**Prompt**
Your output must be the lines below from the line containing "N to V at position 64, with" to the line containing "## Design 4: positions 20 and 46", both lines included, reproduced exactly and without pictures.
== Material for this task
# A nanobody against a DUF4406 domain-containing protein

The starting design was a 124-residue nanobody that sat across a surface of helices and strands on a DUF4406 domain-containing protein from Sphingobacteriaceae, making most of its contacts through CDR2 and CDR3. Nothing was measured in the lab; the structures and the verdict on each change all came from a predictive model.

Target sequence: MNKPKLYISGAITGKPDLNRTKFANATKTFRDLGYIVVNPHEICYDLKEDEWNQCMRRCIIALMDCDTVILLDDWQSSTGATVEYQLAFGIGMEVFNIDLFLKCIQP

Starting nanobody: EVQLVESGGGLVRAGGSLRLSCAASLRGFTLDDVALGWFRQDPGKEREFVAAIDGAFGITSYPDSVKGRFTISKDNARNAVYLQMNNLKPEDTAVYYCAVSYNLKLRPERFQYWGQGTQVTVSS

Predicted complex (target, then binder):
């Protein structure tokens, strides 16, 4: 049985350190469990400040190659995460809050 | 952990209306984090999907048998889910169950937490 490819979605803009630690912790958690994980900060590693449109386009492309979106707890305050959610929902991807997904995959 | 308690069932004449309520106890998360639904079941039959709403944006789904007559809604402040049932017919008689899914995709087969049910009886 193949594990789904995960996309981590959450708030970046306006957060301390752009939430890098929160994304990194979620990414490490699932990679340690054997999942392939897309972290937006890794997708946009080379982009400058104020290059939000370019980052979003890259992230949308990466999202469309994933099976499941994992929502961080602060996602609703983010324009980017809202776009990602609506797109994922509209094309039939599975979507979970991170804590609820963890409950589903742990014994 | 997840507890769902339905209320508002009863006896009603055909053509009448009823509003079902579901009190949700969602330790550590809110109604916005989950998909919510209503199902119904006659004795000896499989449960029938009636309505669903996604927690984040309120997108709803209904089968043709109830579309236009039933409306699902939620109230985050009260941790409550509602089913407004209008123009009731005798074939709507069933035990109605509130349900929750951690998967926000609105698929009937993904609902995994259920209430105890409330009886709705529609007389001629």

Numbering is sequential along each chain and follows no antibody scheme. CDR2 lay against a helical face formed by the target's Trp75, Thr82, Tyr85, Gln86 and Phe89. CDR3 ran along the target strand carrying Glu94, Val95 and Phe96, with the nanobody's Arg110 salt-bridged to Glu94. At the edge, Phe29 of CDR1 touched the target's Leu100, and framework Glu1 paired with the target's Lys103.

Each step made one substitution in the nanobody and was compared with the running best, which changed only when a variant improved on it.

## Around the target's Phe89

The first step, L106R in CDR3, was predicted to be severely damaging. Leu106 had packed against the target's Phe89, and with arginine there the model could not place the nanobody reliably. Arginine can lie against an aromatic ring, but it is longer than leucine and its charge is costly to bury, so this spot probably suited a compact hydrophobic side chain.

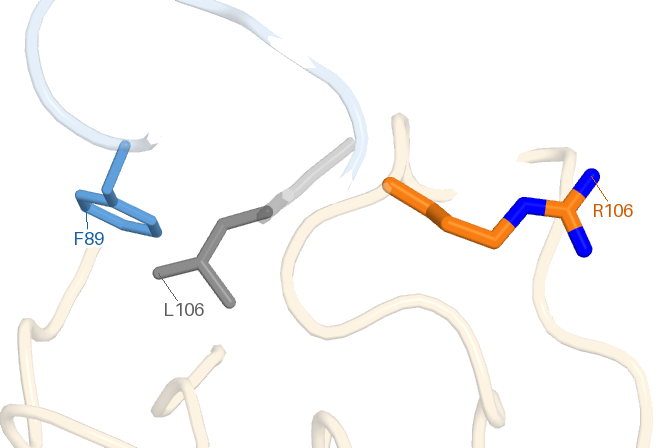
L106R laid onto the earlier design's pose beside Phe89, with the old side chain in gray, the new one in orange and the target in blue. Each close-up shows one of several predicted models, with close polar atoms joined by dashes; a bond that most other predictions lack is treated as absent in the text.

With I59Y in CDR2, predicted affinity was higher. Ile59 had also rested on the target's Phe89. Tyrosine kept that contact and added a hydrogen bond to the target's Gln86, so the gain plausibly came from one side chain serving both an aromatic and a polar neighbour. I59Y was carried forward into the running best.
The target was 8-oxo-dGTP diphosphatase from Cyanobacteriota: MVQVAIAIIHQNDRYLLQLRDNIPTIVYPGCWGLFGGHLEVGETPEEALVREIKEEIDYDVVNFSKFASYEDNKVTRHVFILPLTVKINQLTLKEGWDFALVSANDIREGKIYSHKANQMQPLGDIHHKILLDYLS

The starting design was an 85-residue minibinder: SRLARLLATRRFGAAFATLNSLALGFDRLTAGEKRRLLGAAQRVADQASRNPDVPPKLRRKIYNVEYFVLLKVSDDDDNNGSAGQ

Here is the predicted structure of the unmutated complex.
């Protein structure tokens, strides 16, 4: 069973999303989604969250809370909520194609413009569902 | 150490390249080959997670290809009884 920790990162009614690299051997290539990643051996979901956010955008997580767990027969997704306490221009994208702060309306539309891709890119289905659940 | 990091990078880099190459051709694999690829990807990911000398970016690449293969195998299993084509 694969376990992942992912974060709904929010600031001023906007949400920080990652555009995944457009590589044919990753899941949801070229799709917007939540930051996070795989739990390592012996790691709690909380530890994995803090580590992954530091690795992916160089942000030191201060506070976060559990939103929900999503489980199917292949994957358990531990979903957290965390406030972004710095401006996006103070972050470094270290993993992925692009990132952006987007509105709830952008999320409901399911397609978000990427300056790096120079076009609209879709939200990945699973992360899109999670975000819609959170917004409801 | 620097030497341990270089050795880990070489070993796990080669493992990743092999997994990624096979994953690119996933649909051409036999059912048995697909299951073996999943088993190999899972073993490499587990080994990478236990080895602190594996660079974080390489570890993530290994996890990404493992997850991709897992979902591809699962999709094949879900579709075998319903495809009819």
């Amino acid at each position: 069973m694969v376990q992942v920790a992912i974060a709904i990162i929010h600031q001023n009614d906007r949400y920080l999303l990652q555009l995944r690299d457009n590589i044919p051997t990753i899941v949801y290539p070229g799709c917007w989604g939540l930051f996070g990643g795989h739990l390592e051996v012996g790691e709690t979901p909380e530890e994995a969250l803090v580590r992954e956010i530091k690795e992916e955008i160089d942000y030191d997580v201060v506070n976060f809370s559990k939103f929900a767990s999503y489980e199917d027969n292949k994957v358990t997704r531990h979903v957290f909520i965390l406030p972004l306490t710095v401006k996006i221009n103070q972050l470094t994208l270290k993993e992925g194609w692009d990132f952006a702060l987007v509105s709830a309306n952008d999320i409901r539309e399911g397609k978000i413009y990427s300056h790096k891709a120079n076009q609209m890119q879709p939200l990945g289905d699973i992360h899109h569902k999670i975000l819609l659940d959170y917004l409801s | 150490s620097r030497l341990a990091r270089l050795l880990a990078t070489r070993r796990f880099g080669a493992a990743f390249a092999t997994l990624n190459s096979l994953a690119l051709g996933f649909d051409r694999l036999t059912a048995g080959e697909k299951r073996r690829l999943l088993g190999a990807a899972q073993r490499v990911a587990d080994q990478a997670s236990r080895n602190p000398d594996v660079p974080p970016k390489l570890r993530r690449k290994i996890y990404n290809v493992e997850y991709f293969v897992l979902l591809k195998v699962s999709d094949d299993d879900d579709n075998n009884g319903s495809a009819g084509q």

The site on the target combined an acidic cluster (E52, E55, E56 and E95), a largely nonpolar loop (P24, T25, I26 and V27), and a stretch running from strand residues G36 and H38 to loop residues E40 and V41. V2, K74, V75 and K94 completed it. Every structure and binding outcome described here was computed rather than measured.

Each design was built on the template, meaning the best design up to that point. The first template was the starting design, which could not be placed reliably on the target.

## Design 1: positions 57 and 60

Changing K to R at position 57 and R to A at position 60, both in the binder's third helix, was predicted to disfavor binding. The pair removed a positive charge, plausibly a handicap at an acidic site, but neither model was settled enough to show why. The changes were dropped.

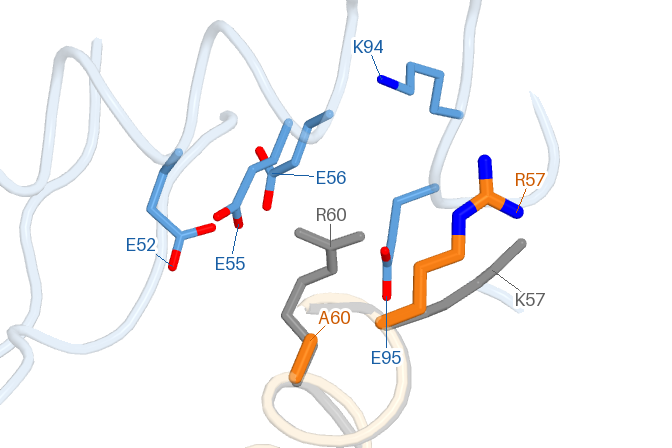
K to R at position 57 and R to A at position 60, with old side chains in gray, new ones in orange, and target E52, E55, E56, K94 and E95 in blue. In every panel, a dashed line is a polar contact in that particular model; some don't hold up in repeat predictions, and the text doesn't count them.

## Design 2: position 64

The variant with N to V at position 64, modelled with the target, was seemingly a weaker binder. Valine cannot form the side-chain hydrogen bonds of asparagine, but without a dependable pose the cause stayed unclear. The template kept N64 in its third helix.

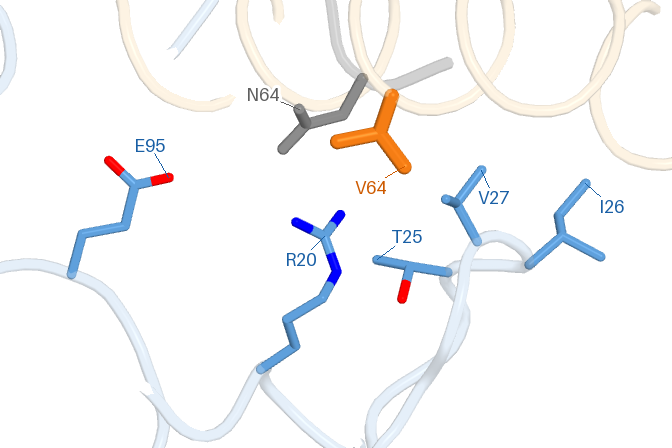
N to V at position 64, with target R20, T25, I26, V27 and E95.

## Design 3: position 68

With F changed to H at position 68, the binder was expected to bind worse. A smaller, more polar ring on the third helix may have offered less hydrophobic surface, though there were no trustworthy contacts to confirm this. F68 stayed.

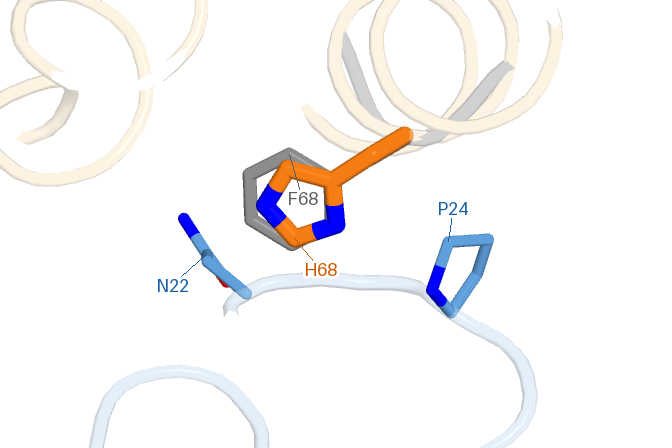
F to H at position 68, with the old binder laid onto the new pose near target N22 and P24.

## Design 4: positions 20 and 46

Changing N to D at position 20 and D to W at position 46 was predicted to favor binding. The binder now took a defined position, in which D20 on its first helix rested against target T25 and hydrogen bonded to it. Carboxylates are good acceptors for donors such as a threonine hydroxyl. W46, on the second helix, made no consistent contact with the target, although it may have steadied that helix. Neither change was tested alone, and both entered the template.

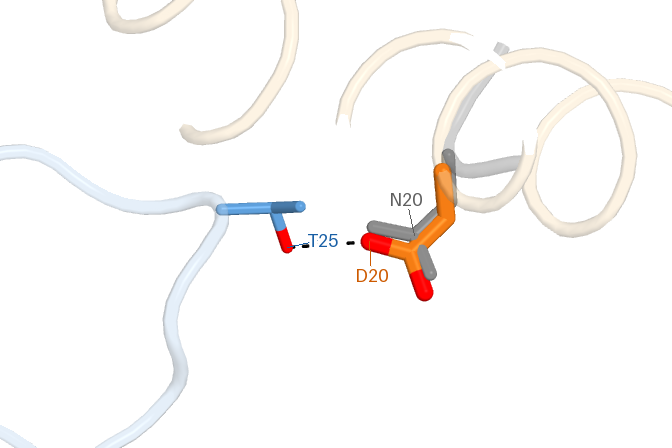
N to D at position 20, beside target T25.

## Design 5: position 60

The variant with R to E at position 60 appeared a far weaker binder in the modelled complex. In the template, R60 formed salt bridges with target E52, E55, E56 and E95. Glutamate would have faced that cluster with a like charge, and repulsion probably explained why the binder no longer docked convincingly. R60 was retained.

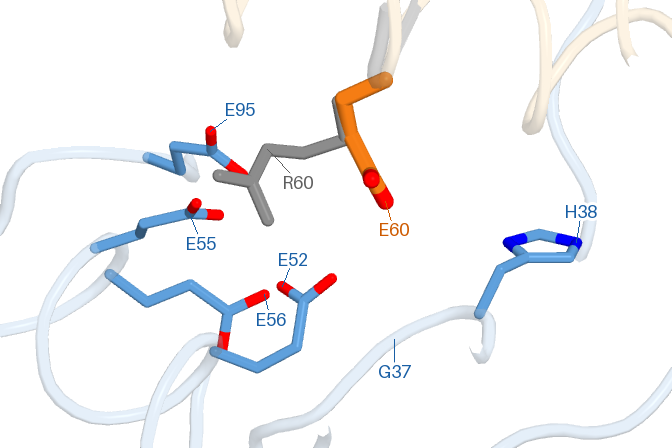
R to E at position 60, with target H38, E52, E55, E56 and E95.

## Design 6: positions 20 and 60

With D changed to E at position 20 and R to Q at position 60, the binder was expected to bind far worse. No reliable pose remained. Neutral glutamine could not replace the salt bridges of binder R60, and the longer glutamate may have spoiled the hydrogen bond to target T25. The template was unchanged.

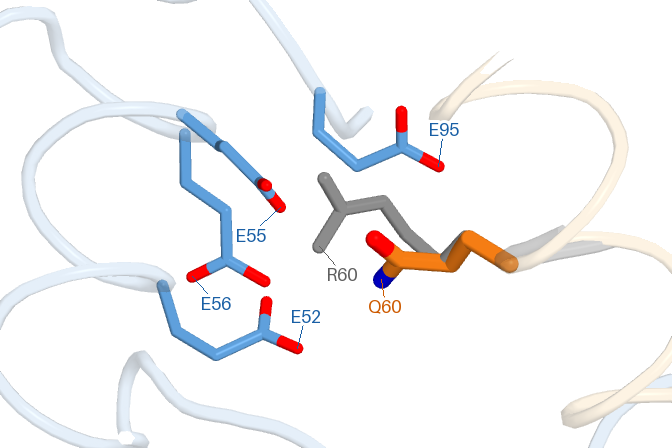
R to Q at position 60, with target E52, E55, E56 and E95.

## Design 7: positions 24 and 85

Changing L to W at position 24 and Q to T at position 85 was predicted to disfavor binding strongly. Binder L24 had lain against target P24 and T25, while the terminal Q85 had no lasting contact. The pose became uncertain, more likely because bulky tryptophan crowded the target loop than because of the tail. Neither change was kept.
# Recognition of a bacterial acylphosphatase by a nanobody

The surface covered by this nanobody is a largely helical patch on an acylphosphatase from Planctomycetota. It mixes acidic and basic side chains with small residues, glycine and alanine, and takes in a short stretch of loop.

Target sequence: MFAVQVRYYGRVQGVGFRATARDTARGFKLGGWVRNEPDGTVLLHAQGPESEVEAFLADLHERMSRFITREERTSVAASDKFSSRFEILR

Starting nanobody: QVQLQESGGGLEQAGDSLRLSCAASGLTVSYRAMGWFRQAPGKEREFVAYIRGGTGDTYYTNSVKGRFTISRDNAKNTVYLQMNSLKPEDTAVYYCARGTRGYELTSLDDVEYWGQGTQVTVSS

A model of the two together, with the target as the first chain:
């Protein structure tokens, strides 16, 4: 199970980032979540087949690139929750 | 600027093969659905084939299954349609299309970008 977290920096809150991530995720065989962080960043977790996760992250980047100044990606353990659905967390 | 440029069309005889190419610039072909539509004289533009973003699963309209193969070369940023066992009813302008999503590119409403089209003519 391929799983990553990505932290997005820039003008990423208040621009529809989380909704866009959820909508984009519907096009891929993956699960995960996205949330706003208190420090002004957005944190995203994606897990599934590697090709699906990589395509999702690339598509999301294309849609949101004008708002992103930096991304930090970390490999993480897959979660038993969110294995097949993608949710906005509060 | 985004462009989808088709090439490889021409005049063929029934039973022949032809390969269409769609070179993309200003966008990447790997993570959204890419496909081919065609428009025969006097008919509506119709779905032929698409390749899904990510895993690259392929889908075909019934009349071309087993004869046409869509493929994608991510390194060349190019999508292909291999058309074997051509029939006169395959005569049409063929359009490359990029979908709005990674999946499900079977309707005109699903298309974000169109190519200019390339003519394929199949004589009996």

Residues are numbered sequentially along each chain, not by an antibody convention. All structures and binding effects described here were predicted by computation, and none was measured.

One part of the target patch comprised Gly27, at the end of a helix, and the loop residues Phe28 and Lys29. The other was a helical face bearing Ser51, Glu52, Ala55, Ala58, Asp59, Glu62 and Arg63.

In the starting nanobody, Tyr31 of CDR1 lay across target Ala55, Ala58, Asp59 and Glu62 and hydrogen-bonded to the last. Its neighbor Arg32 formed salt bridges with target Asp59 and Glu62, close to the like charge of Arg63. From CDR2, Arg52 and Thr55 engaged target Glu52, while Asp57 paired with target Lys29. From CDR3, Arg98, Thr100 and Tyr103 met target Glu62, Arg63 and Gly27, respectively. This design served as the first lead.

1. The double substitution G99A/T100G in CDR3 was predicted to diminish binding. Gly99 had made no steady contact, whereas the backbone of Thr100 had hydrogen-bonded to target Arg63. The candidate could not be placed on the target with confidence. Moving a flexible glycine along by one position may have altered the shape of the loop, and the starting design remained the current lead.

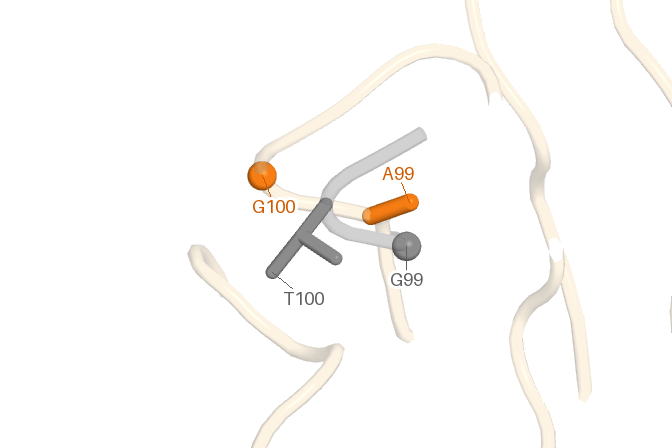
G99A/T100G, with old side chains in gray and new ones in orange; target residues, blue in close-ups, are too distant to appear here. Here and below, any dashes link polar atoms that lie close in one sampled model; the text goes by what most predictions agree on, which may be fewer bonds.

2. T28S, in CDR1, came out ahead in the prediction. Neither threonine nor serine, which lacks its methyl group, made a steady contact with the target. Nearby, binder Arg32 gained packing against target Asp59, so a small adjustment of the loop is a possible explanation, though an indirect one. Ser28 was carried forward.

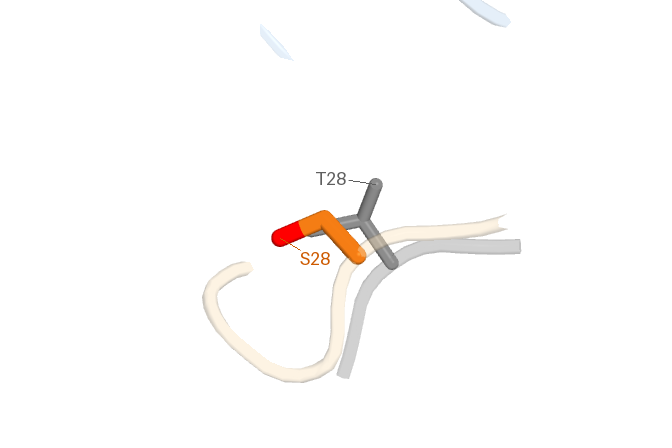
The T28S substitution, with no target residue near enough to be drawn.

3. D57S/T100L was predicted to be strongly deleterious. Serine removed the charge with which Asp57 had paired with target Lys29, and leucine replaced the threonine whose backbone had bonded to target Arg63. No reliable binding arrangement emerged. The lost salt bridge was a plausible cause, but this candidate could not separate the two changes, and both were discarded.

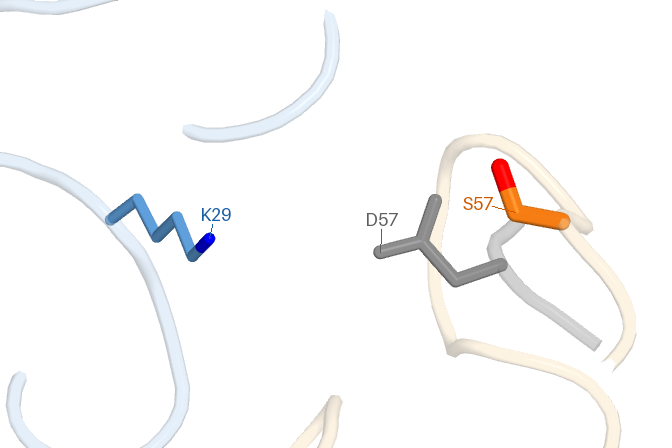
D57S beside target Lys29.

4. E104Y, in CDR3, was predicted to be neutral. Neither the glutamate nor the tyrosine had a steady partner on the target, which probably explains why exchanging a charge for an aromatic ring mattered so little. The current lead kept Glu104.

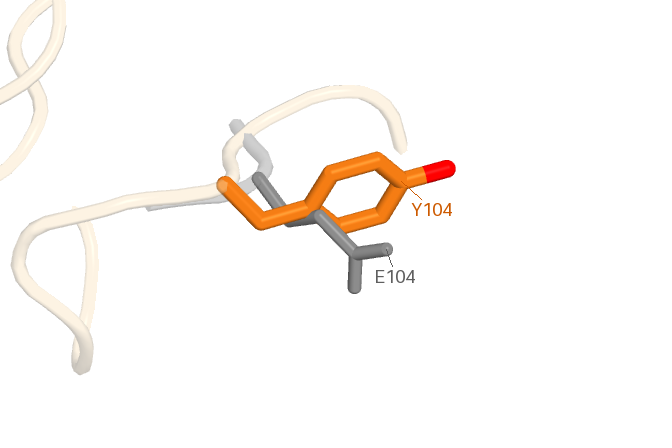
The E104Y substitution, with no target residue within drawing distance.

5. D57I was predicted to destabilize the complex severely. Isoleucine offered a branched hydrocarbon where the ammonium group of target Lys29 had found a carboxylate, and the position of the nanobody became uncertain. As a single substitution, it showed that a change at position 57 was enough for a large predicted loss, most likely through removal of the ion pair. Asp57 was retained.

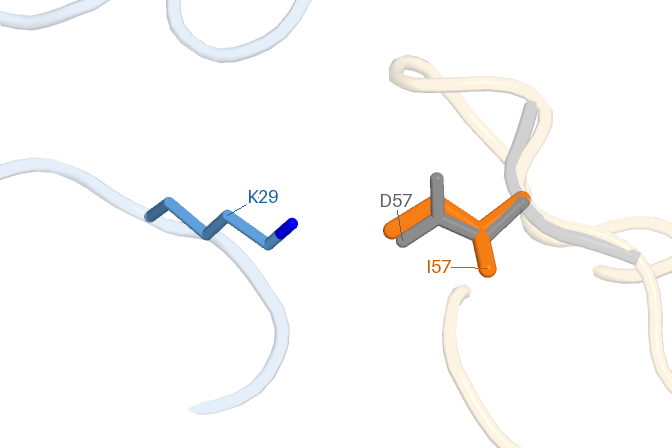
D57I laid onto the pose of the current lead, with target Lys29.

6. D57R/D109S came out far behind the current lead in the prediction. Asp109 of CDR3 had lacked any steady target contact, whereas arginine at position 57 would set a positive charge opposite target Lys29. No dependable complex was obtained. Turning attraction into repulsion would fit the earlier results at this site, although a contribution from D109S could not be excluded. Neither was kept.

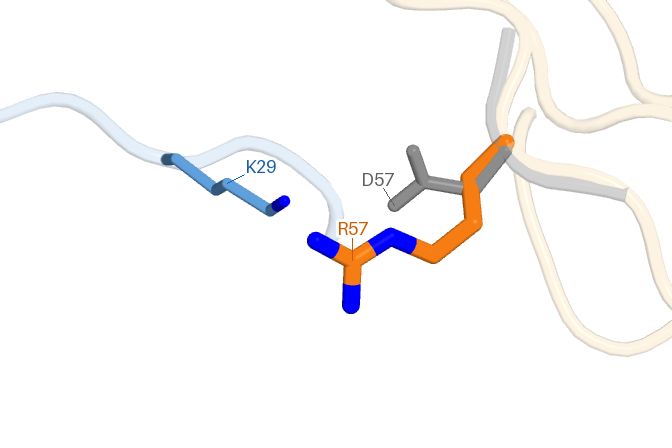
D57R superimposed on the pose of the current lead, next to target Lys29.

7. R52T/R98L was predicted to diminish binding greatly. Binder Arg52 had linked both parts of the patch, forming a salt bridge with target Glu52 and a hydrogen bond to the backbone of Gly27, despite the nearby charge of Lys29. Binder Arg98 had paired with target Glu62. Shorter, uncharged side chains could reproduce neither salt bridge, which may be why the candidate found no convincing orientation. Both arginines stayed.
====
**Written solution**
N to V at position 64, with target R20, T25, I26, V27 and E95.

## Design 3: position 68

With F changed to H at position 68, the binder was expected to bind worse. A smaller, more polar ring on the third helix may have offered less hydrophobic surface, though there were no trustworthy contacts to confirm this. F68 stayed.

F to H at position 68, with the old binder laid onto the new pose near target N22 and P24.

## Design 4: positions 20 and 46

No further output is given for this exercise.